- Conference: Big Ten Conference
- Record: 2–2 (0–0 Big Ten)
- Head coach: Ewald O. Stiehm (3rd season);
- Captain: Russell Julius
- Home stadium: Jordan Field

= 1918 Indiana Hoosiers football team =

American college football season

The 1918 Indiana Hoosiers football team was an American football team that represented Indiana University during the 1918 Big Ten Conference football season. In their third season under head coach Ewald O. Stiehm, the Hoosiers compiled a 2–2 record and played no games against Big Ten Conference teams. No Indiana players received either All-American or All-Big Ten honors.

==Schedule==

| Date | Opponent | Site | Result |
| October 5 | Kentucky* | Jordan Field; Bloomington, IN (rivalry); | L 7–24 |
| November 2 | vs. Camp Zachary Taylor* | Washington Park; Indianapolis, IN; | L 3–7 |
| November 9 | Camp Harrison* | Jordan Field; Bloomington, IN; | W 41–0 |
| November 16 | DePauw | Jordan Field; Bloomington, IN; | W 13–0 |
*Non-conference game;

==Game summaries==
On October 5, 1918, Indiana's S.A.T.C. team lost to Kentucky, 24–7, in Bloomington, Indiana. Kentucky's coach, Andrew Gill, was an Indiana alumnus.
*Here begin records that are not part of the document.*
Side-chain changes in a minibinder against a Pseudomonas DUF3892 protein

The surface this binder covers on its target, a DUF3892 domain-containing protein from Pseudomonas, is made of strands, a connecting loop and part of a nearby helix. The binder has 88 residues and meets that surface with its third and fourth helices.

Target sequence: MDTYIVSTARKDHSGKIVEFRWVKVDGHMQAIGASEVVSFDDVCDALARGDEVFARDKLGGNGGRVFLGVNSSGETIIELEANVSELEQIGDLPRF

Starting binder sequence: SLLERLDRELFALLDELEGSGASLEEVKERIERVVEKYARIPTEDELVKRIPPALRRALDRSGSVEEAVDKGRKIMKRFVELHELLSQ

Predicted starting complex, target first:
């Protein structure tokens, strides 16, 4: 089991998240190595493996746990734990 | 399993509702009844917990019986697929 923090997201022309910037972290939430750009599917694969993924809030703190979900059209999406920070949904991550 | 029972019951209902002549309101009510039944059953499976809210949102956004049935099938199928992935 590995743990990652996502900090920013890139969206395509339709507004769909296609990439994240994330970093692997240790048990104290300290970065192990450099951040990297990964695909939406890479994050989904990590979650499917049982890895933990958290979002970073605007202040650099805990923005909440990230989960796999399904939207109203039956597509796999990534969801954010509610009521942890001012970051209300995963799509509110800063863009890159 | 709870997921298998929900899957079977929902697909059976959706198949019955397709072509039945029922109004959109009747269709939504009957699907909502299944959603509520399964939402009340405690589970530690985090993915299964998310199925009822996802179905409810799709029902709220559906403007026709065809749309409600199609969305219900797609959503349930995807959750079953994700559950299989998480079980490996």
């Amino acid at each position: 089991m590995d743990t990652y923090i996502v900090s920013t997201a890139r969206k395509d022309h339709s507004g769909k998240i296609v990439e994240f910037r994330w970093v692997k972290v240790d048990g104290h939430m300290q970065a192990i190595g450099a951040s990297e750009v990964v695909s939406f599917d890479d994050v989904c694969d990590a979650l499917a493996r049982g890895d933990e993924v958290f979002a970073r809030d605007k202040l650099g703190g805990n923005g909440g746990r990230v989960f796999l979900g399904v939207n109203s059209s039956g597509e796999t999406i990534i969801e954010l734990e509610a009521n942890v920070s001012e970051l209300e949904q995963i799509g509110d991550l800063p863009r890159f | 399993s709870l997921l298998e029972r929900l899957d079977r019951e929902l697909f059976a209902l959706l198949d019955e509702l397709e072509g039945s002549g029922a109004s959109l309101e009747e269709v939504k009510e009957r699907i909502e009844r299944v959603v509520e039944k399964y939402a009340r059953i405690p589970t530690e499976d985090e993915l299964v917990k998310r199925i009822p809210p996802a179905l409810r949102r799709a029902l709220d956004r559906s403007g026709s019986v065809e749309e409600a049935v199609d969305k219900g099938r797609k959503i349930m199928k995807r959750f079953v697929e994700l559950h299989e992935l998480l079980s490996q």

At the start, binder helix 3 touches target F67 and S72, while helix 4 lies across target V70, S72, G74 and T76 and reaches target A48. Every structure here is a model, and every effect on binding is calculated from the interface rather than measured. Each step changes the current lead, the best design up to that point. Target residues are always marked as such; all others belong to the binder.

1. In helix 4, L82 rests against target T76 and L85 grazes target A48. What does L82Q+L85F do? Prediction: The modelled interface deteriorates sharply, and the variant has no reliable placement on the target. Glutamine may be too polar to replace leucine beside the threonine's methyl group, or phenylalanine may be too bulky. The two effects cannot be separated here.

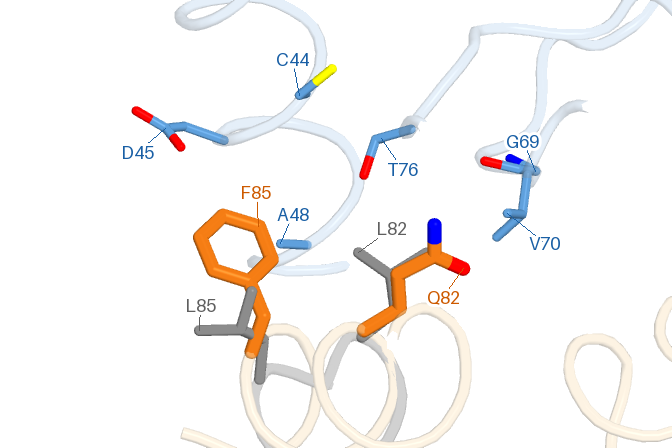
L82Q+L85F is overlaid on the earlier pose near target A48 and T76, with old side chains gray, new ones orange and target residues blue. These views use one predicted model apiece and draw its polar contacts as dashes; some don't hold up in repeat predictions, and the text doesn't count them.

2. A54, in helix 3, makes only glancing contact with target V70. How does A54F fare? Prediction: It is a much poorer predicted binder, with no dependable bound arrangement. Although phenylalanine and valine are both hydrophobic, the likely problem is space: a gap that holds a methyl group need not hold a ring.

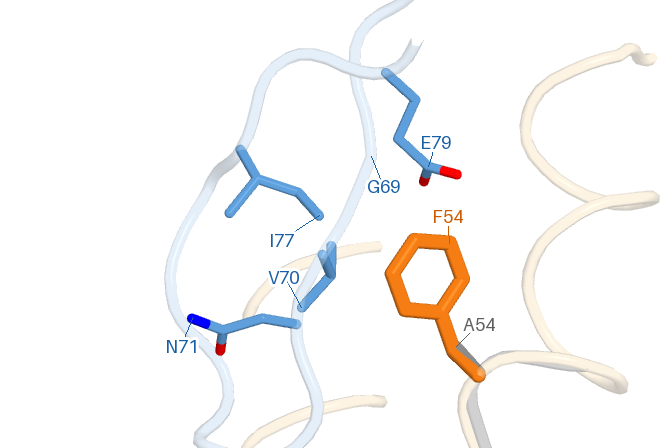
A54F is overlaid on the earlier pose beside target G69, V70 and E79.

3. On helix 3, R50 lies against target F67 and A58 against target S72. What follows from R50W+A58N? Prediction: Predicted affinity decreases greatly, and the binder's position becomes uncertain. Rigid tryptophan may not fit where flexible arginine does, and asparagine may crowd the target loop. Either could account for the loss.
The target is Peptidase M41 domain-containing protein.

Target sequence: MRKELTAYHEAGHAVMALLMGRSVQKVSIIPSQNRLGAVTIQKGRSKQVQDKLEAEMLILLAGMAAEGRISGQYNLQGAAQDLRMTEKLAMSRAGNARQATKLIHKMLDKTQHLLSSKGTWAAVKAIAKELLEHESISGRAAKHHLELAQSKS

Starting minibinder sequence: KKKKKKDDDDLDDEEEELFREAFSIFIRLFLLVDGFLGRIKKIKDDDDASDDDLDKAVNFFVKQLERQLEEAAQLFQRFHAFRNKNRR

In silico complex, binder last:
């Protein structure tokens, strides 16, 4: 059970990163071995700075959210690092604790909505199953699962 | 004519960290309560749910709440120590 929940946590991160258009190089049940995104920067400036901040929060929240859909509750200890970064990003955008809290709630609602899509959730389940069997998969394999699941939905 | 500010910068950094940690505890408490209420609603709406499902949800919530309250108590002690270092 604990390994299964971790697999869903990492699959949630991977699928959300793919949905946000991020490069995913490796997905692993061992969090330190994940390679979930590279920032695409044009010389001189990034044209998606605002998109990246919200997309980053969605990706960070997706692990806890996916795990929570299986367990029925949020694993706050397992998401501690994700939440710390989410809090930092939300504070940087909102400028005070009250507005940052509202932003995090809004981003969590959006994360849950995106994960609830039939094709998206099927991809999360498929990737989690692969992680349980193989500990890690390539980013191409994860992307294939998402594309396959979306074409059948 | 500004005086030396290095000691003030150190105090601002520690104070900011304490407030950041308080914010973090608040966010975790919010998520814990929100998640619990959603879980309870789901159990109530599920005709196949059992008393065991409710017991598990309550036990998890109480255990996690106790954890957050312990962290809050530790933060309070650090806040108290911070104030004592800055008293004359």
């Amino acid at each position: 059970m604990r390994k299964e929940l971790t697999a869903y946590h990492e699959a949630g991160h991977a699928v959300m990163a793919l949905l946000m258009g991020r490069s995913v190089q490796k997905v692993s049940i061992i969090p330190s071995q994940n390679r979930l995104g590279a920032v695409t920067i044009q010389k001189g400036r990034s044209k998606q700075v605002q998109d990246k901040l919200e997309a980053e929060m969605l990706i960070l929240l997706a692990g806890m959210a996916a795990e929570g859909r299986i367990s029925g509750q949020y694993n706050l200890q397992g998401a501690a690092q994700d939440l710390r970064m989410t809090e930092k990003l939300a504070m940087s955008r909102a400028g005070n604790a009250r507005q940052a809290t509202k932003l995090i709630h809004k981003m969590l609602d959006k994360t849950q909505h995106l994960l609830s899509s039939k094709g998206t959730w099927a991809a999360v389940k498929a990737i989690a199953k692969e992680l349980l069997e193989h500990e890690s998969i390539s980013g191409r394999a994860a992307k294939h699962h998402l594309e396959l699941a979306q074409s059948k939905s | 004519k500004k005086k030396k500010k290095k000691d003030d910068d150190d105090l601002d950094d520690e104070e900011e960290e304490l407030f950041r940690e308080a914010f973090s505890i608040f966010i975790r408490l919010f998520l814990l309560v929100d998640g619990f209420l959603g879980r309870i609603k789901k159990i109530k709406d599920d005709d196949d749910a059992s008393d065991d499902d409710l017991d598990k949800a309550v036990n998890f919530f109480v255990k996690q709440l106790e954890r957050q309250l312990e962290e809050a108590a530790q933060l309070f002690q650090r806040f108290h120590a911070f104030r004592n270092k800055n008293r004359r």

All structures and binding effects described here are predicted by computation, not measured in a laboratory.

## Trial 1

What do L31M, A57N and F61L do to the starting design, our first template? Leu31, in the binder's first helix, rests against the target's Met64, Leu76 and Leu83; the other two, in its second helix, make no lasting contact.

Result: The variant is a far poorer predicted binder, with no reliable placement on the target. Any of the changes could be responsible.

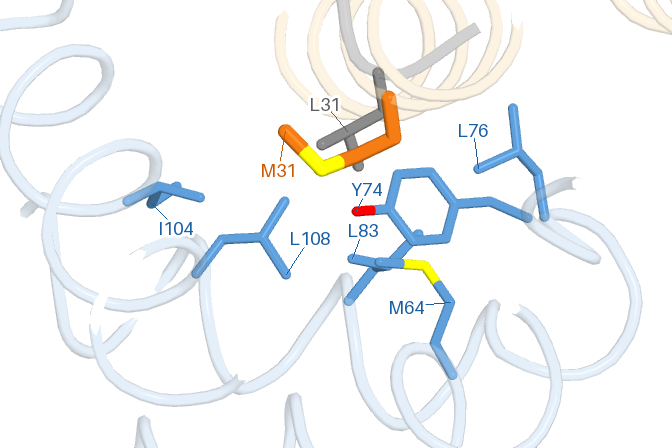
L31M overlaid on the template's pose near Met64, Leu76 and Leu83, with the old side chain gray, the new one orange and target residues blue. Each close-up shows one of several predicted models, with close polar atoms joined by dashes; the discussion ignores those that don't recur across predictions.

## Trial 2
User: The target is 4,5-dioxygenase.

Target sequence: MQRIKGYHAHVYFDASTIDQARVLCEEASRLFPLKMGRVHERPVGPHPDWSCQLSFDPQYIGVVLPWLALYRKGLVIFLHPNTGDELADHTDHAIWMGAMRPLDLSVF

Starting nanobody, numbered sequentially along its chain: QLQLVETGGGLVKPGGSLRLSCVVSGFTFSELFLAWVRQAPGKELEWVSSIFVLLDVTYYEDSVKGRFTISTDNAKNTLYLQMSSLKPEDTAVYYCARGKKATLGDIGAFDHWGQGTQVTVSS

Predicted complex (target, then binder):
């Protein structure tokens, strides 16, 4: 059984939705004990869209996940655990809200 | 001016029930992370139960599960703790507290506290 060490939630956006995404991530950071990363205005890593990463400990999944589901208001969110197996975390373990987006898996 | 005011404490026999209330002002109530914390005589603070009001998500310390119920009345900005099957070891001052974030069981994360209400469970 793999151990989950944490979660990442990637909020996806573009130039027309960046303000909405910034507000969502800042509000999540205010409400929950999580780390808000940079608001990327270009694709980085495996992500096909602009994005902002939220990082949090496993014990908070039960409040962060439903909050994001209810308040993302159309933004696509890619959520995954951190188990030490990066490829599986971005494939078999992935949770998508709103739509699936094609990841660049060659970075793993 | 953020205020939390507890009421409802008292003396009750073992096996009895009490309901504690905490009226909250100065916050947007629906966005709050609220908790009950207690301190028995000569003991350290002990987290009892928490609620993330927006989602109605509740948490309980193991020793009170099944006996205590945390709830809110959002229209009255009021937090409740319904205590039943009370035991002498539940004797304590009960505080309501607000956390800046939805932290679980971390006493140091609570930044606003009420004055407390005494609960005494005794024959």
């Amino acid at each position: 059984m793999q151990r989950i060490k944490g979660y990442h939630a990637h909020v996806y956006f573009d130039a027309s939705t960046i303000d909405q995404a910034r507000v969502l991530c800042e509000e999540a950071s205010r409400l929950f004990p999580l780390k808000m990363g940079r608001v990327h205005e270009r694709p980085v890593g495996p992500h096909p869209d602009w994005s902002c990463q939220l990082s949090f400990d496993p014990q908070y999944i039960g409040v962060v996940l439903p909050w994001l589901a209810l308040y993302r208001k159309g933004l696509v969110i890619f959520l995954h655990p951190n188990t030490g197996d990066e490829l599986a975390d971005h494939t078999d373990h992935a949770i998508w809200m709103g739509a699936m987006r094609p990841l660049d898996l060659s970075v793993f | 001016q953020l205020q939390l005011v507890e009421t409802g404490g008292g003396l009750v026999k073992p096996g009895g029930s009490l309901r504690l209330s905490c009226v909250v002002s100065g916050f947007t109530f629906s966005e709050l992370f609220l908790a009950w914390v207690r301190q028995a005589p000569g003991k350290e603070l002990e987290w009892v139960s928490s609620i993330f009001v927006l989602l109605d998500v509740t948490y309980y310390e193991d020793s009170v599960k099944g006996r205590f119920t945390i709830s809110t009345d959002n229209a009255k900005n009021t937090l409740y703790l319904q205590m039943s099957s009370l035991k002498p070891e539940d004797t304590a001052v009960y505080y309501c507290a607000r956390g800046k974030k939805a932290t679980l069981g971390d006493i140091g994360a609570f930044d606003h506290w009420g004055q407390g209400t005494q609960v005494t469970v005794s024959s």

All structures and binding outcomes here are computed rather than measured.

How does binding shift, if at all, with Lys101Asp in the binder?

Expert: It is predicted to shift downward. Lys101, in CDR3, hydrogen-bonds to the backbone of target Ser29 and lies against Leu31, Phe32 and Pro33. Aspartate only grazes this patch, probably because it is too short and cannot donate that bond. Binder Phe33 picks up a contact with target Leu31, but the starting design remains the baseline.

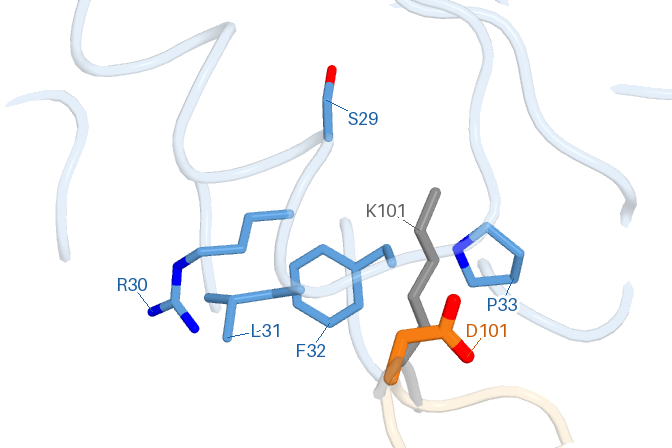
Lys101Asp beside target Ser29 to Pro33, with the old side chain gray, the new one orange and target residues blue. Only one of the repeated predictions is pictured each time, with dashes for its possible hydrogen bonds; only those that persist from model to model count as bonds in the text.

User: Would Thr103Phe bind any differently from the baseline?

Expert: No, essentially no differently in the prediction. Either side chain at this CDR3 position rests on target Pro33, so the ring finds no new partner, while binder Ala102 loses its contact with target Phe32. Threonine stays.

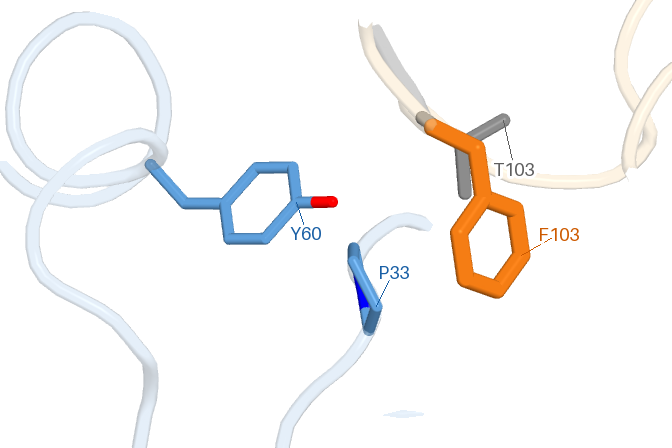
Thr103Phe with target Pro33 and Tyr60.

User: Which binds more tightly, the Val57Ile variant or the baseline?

Indiana's game against Wabash, scheduled for October 12, was canceled due to the 1918 flu pandemic.

On November 2, 1918, Indiana lost to Camp Zachary Taylor, 7–3, at Washington Park in Indianapolis. The Camp Taylor team was made up of former college stars who were then serving in the Army.

On November 9, 1918, Indiana defeated the team from Fort Benjamin Harrison, 41–0, in Bloomington, Indiana. Indiana allowed only two first downs in the game.

On November 16, 1918, Indiana defeated DePauw, 13–0, before a crowd of 3,000 at Jordan Field in Bloomington, Indiana.

On November 25, 1918, Coach Stiehm sent a telegram instructing players to hand in their equipment. The season was ended early because of the pandemic.